‘Single’ status can change: federal government rejects lower TV fees for singles – they defend themselves in federal court
The radio and television fees per household costs CHF 335. Singles have to pay more money than families. The association Pro Single Switzerland senses discrimination – and hopes for the Federal Supreme Court.
From Bern to Santiago de Compostela in 75 days: Alex Bauert demonstrated his endurance on the Camino de Santiago, as can be seen on his website. The single also shows his endurance in another way: He has long fought against radio and television taxes. These are designed as household taxes. This means that regardless of whether one or more people live in a household: TV and radio listening costs CHF 335 per year. Diplomats, recipients of supplementary benefits and deaf-blind people are exempt from the mandatory fee. The fee is collected by Serafe AG.
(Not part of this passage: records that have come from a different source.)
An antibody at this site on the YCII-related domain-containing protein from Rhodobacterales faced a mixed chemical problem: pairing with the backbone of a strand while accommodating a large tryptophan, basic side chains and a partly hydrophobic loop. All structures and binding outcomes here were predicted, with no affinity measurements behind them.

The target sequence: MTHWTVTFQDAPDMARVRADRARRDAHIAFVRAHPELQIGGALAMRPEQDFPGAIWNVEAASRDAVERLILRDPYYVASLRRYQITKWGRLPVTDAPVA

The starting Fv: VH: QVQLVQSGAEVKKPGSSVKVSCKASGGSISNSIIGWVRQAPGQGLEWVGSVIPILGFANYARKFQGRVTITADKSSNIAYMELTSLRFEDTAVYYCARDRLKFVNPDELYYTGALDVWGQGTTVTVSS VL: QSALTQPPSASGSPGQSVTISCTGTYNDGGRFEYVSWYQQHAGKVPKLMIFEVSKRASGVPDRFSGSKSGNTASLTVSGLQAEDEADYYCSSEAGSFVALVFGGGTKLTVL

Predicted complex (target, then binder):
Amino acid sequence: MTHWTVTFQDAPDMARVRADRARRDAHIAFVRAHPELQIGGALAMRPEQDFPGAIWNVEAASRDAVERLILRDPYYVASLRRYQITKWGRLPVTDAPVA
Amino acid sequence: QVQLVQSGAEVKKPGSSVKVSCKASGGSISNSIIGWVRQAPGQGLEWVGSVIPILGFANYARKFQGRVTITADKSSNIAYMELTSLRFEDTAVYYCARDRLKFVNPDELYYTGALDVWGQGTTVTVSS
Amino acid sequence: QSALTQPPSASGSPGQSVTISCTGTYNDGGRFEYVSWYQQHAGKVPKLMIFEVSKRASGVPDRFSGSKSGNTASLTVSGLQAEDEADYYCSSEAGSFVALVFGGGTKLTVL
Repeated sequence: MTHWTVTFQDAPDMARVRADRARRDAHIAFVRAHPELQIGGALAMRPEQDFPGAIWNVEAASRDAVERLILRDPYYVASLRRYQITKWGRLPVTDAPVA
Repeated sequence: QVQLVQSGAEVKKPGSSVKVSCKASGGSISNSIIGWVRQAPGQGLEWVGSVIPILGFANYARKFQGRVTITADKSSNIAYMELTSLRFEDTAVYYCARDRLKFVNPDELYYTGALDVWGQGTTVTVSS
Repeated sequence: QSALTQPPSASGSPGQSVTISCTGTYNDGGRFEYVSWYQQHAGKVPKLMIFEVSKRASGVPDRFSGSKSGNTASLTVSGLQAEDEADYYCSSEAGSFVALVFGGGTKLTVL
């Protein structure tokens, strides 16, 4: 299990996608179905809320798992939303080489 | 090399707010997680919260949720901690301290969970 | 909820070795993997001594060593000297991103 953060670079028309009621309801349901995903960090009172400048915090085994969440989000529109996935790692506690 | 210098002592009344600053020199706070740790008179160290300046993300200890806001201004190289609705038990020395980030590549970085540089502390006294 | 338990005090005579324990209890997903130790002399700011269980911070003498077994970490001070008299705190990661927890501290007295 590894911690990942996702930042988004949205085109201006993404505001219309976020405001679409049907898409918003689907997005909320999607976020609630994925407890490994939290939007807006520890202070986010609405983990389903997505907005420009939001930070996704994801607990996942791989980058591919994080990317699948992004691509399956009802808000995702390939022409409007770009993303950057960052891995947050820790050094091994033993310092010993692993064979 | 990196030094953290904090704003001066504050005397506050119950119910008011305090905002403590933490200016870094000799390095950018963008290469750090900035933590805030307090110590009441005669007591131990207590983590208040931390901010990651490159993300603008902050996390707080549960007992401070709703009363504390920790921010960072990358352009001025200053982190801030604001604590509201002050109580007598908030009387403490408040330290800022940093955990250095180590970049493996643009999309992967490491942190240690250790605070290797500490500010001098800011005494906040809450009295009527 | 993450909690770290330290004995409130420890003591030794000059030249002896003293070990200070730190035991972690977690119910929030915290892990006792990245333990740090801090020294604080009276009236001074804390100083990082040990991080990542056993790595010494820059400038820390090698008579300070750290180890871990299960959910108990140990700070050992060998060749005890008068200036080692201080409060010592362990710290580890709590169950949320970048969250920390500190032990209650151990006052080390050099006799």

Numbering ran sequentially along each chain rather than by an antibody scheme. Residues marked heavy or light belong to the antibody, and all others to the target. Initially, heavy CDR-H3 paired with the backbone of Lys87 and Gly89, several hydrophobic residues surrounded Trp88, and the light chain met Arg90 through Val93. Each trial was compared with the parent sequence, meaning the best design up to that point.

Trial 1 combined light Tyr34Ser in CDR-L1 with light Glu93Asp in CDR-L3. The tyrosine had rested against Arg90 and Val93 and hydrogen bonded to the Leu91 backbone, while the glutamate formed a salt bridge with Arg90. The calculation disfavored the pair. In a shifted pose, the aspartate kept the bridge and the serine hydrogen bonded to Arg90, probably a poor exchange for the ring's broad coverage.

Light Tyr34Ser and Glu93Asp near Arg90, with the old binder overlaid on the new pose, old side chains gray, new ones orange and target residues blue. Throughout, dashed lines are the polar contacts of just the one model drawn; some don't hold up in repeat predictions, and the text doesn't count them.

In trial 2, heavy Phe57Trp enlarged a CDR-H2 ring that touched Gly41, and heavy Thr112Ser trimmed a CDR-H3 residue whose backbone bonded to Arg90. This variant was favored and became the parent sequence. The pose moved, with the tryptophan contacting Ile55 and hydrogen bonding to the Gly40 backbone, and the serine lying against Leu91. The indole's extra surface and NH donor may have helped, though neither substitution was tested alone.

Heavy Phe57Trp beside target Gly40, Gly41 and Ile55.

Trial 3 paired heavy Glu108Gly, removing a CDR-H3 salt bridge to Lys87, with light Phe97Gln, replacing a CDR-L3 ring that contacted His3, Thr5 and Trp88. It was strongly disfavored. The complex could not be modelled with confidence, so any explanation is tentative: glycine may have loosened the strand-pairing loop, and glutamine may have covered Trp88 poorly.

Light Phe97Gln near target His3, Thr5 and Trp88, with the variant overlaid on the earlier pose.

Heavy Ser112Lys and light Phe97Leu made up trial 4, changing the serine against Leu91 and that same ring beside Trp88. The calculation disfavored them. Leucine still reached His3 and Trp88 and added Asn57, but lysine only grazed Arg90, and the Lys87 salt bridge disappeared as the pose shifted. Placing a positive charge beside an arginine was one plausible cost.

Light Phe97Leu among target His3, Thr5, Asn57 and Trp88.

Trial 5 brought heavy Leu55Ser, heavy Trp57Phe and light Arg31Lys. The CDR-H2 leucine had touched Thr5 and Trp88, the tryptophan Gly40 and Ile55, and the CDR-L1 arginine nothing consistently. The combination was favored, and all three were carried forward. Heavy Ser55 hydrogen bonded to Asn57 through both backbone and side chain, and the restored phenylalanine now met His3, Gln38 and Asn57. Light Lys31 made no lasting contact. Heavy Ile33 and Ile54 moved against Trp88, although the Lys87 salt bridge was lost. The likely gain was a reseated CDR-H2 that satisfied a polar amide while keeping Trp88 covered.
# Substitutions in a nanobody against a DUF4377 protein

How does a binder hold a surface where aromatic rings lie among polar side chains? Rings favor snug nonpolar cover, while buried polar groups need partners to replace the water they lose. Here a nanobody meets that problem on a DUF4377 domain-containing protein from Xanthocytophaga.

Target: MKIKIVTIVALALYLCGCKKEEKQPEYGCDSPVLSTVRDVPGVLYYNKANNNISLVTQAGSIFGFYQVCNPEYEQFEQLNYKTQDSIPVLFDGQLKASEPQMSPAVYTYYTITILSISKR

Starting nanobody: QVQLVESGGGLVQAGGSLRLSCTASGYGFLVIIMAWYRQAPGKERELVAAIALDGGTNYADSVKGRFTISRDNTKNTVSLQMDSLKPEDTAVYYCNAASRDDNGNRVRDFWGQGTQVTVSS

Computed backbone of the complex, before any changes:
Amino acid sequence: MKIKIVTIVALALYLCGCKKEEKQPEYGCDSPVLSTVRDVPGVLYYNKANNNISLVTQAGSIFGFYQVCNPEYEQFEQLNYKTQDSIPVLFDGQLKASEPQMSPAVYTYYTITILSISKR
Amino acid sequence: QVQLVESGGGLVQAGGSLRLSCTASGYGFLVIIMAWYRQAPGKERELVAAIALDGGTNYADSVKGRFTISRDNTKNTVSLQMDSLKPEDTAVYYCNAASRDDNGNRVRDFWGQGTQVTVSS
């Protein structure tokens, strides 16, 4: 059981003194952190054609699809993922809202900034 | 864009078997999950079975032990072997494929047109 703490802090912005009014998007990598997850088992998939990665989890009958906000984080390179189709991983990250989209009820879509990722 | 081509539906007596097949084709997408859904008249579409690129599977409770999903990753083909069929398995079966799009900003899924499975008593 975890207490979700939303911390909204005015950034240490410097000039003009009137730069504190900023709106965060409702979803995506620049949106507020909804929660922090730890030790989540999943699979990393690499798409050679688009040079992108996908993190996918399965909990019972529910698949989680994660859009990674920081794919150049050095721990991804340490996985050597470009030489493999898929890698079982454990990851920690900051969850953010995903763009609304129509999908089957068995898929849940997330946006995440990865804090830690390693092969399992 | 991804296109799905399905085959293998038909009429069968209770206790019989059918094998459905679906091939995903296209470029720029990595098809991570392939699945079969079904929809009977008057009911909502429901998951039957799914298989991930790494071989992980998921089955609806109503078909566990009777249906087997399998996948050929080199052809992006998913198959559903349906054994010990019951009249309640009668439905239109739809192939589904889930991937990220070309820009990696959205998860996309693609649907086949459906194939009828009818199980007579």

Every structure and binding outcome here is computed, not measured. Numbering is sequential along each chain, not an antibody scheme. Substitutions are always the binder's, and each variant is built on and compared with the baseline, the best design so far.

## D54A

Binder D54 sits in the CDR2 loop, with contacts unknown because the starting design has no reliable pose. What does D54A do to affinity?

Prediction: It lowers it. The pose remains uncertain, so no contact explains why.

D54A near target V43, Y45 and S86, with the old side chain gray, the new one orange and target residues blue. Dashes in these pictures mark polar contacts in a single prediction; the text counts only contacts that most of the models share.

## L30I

Bauert finds it discriminatory that a single person, a single father or a widow has to spend the same amount for “Tageschau” or “Echo der Zeit” as a couple, a family or members of a housing association. He hasn’t paid a Serafe bill yet. He demanded an injunction and challenged it with the Federal Office of Communications (OFCOM) – but to no avail. Bauert recently suffered another defeat. The Federal Administrative Court rejected his appeal of OFCOM’s decision. But Bauert continues to judge. The next instance is the Federal Supreme Court. If Bauert loses again, he will go to the European Court of Human Rights.
Argument disturbed Pro Single Switzerland
Bauert demands that the radio and TV fees be collected per For him, the “single” way of life is a protected feature in the sense of the anti-discrimination norm – such as an ethnic group or a religious community. Bauert argues that singles or those in the know cannot simply change their life situation. One argument in particular infuriates not only Bauert, but also the association Pro Single Switzerland: Ofcom stated that being single is a changeable state and does not fall under protection against discrimination. This thinking can be summarized somewhat casually as follows: in OFCOM’s eyes, a single person can lower the Serafe fee by picking up a partner on the next corner and quickly moving in with them.
“This is how an authority who has run out of arguments speaks,” says Sylvia Locher. Regarding the marriage penalty, the pro-single Swiss president responds:
“Marriage is also a mutable state.”
In line with Bauert, Pro Single requires that in future single people pay relatively less to listen to the radio and watch television than households with more people. Almost 17 percent of the population in Switzerland live alone. They make up more than a third of households.
Media professor criticizes current regulation
Urs Saxer is professor of media law at the University of Zurich. In an expert opinion for Pro Single, he stated: “A survey based on the number of people in households would be far more consistent with legal equality than current practice.” However, the household tax is probably not unconstitutional. The reason: the Federal Supreme Court considers a certain schematism to be permissible. In its message on the new radio and television act, the Federal Council also took the position that the bureaucratic effort involved in collecting the fee per per capita, was disproportionately high.